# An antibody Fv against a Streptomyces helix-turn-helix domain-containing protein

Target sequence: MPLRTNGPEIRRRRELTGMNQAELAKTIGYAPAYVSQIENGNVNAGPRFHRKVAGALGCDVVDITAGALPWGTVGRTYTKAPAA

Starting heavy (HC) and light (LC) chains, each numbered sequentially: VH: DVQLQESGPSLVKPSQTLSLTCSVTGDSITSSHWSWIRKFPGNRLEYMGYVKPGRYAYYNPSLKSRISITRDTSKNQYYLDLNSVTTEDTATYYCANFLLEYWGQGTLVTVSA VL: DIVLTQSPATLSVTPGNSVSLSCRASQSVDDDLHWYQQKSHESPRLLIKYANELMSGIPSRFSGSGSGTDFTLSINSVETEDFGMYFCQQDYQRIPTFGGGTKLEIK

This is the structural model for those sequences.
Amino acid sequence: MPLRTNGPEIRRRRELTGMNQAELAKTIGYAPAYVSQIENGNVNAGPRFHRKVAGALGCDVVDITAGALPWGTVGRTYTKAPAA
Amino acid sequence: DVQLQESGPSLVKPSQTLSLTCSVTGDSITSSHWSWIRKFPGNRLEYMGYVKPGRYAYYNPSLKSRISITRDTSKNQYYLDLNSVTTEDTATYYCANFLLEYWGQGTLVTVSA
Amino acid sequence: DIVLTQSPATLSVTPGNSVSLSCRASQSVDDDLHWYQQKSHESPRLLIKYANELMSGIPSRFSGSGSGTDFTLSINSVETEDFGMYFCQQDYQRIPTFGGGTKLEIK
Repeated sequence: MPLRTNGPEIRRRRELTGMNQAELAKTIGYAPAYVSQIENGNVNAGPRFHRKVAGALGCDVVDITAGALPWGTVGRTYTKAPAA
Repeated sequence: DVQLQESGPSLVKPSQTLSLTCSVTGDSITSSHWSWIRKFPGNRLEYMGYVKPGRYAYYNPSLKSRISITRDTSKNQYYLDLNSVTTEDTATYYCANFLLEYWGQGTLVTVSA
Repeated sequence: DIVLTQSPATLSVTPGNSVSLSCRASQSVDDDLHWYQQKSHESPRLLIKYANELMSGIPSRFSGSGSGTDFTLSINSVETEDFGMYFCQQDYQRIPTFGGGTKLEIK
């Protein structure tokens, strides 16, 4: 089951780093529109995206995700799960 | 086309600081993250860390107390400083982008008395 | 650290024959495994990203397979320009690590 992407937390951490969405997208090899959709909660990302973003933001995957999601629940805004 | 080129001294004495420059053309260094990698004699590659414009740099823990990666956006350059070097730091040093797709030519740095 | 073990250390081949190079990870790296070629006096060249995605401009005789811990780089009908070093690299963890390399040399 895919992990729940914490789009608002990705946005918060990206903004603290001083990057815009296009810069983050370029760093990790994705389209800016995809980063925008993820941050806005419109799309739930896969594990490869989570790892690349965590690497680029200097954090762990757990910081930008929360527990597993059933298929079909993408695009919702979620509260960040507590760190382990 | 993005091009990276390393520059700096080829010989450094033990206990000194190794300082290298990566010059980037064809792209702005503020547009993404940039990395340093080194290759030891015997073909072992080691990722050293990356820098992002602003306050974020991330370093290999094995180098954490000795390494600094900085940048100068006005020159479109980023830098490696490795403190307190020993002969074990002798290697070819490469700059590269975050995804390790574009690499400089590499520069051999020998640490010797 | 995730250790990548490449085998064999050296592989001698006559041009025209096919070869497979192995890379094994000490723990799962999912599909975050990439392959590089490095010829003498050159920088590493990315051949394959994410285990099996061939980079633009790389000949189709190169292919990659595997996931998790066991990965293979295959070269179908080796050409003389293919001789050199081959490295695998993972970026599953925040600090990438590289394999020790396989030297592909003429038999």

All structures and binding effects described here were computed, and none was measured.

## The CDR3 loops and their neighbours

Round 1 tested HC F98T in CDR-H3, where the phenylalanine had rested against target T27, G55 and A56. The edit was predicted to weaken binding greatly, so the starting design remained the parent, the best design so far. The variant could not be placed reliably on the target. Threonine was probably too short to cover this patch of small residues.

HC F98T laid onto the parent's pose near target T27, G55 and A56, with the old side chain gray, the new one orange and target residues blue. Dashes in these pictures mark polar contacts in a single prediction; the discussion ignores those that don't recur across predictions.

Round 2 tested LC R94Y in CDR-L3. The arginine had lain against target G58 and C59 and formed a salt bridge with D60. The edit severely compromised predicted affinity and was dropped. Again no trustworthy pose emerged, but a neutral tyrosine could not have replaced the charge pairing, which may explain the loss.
═══
• **TASK INSTRUCTIONS**
Retype the whole listing above exactly as it appears.

• **SOLUTION TO THIS TASK**
# An antibody Fv against a Streptomyces helix-turn-helix domain-containing protein

Target sequence: MPLRTNGPEIRRRRELTGMNQAELAKTIGYAPAYVSQIENGNVNAGPRFHRKVAGALGCDVVDITAGALPWGTVGRTYTKAPAA

Starting heavy (HC) and light (LC) chains, each numbered sequentially: VH: DVQLQESGPSLVKPSQTLSLTCSVTGDSITSSHWSWIRKFPGNRLEYMGYVKPGRYAYYNPSLKSRISITRDTSKNQYYLDLNSVTTEDTATYYCANFLLEYWGQGTLVTVSA VL: DIVLTQSPATLSVTPGNSVSLSCRASQSVDDDLHWYQQKSHESPRLLIKYANELMSGIPSRFSGSGSGTDFTLSINSVETEDFGMYFCQQDYQRIPTFGGGTKLEIK

This is the structural model for those sequences.
Amino acid sequence: MPLRTNGPEIRRRRELTGMNQAELAKTIGYAPAYVSQIENGNVNAGPRFHRKVAGALGCDVVDITAGALPWGTVGRTYTKAPAA
Amino acid sequence: DVQLQESGPSLVKPSQTLSLTCSVTGDSITSSHWSWIRKFPGNRLEYMGYVKPGRYAYYNPSLKSRISITRDTSKNQYYLDLNSVTTEDTATYYCANFLLEYWGQGTLVTVSA
Amino acid sequence: DIVLTQSPATLSVTPGNSVSLSCRASQSVDDDLHWYQQKSHESPRLLIKYANELMSGIPSRFSGSGSGTDFTLSINSVETEDFGMYFCQQDYQRIPTFGGGTKLEIK
Repeated sequence: MPLRTNGPEIRRRRELTGMNQAELAKTIGYAPAYVSQIENGNVNAGPRFHRKVAGALGCDVVDITAGALPWGTVGRTYTKAPAA
Repeated sequence: DVQLQESGPSLVKPSQTLSLTCSVTGDSITSSHWSWIRKFPGNRLEYMGYVKPGRYAYYNPSLKSRISITRDTSKNQYYLDLNSVTTEDTATYYCANFLLEYWGQGTLVTVSA
Repeated sequence: DIVLTQSPATLSVTPGNSVSLSCRASQSVDDDLHWYQQKSHESPRLLIKYANELMSGIPSRFSGSGSGTDFTLSINSVETEDFGMYFCQQDYQRIPTFGGGTKLEIK
């Protein structure tokens, strides 16, 4: 089951780093529109995206995700799960 | 086309600081993250860390107390400083982008008395 | 650290024959495994990203397979320009690590 992407937390951490969405997208090899959709909660990302973003933001995957999601629940805004 | 080129001294004495420059053309260094990698004699590659414009740099823990990666956006350059070097730091040093797709030519740095 | 073990250390081949190079990870790296070629006096060249995605401009005789811990780089009908070093690299963890390399040399 895919992990729940914490789009608002990705946005918060990206903004603290001083990057815009296009810069983050370029760093990790994705389209800016995809980063925008993820941050806005419109799309739930896969594990490869989570790892690349965590690497680029200097954090762990757990910081930008929360527990597993059933298929079909993408695009919702979620509260960040507590760190382990 | 993005091009990276390393520059700096080829010989450094033990206990000194190794300082290298990566010059980037064809792209702005503020547009993404940039990395340093080194290759030891015997073909072992080691990722050293990356820098992002602003306050974020991330370093290999094995180098954490000795390494600094900085940048100068006005020159479109980023830098490696490795403190307190020993002969074990002798290697070819490469700059590269975050995804390790574009690499400089590499520069051999020998640490010797 | 995730250790990548490449085998064999050296592989001698006559041009025209096919070869497979192995890379094994000490723990799962999912599909975050990439392959590089490095010829003498050159920088590493990315051949394959994410285990099996061939980079633009790389000949189709190169292919990659595997996931998790066991990965293979295959070269179908080796050409003389293919001789050199081959490295695998993972970026599953925040600090990438590289394999020790396989030297592909003429038999």

All structures and binding effects described here were computed, and none was measured.

## The CDR3 loops and their neighbours

Round 1 tested HC F98T in CDR-H3, where the phenylalanine had rested against target T27, G55 and A56. The edit was predicted to weaken binding greatly, so the starting design remained the parent, the best design so far. The variant could not be placed reliably on the target. Threonine was probably too short to cover this patch of small residues.

HC F98T laid onto the parent's pose near target T27, G55 and A56, with the old side chain gray, the new one orange and target residues blue. Dashes in these pictures mark polar contacts in a single prediction; the discussion ignores those that don't recur across predictions.

Round 2 tested LC R94Y in CDR-L3. The arginine had lain against target G58 and C59 and formed a salt bridge with D60. The edit severely compromised predicted affinity and was dropped. Again no trustworthy pose emerged, but a neutral tyrosine could not have replaced the charge pairing, which may explain the loss.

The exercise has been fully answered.